Output exactly the lines from the line that has "Round 1 swapped" through the last line of the data below, with no pictures.
Recorded information section start
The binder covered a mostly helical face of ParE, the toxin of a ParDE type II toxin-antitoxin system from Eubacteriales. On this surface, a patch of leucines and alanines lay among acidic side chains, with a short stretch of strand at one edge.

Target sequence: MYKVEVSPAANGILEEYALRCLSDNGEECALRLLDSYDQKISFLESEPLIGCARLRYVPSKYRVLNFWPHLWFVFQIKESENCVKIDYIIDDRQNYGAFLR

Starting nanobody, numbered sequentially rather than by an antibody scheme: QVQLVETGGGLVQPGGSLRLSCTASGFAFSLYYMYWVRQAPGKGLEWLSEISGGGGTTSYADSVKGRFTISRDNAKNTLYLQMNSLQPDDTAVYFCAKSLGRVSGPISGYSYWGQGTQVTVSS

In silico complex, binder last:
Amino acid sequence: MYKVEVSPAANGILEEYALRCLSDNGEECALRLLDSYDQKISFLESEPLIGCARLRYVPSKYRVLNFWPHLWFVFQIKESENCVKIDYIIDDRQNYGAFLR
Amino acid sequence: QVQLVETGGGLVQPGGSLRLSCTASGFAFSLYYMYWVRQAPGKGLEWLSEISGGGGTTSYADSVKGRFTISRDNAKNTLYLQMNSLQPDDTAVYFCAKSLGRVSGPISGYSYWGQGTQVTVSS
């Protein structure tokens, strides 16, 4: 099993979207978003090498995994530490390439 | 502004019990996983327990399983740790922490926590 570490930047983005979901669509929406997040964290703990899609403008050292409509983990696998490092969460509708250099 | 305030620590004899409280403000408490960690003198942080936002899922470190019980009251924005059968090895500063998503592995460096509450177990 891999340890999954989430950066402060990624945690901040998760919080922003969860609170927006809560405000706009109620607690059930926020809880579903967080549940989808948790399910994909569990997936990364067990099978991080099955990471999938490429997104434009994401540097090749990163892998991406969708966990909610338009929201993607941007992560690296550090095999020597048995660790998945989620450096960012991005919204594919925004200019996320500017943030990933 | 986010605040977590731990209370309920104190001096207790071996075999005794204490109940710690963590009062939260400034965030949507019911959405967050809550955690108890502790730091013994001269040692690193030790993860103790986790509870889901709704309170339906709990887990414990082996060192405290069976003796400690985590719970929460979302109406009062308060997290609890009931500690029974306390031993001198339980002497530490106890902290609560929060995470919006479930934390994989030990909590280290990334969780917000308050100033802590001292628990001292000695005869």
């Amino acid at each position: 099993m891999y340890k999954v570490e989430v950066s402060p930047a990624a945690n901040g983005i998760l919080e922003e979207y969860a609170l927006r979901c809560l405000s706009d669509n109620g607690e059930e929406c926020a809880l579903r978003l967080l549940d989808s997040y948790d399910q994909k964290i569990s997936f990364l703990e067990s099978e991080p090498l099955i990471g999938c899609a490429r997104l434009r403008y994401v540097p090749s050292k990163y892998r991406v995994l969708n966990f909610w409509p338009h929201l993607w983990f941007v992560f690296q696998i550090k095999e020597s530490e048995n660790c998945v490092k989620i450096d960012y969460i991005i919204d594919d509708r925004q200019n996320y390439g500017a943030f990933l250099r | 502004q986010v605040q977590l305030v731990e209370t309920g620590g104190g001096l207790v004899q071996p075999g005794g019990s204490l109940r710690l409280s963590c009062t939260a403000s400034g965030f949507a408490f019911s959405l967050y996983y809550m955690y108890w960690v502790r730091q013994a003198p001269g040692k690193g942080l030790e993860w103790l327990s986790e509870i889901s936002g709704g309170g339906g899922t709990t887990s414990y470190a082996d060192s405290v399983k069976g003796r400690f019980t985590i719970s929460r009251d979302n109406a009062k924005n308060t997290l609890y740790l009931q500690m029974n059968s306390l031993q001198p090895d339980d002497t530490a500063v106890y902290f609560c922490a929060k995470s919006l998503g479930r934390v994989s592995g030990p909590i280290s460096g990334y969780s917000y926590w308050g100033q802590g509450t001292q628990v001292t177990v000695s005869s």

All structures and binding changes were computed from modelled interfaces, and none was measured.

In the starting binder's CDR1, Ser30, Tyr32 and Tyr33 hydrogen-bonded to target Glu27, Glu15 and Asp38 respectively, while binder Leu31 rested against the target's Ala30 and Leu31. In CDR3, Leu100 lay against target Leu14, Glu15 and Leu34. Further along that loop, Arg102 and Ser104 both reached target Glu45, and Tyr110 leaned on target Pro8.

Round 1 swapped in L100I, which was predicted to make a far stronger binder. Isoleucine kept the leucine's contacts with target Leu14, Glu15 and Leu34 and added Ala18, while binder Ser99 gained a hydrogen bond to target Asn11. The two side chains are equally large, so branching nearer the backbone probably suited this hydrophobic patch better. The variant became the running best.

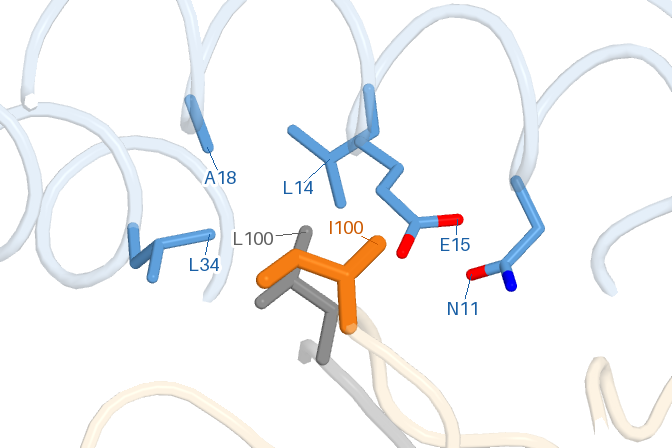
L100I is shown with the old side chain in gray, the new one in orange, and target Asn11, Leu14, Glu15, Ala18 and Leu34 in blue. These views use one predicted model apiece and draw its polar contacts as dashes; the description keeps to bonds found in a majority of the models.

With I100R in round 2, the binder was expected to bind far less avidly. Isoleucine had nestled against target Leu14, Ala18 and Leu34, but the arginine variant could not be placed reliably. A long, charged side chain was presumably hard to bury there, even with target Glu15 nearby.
Recorded information section end
Task output:
Round 1 swapped in L100I, which was predicted to make a far stronger binder. Isoleucine kept the leucine's contacts with target Leu14, Glu15 and Leu34 and added Ala18, while binder Ser99 gained a hydrogen bond to target Asn11. The two side chains are equally large, so branching nearer the backbone probably suited this hydrophobic patch better. The variant became the running best.

L100I is shown with the old side chain in gray, the new one in orange, and target Asn11, Leu14, Glu15, Ala18 and Leu34 in blue. These views use one predicted model apiece and draw its polar contacts as dashes; the description keeps to bonds found in a majority of the models.

With I100R in round 2, the binder was expected to bind far less avidly. Isoleucine had nestled against target Leu14, Ala18 and Leu34, but the arginine variant could not be placed reliably. A long, charged side chain was presumably hard to bury there, even with target Glu15 nearby.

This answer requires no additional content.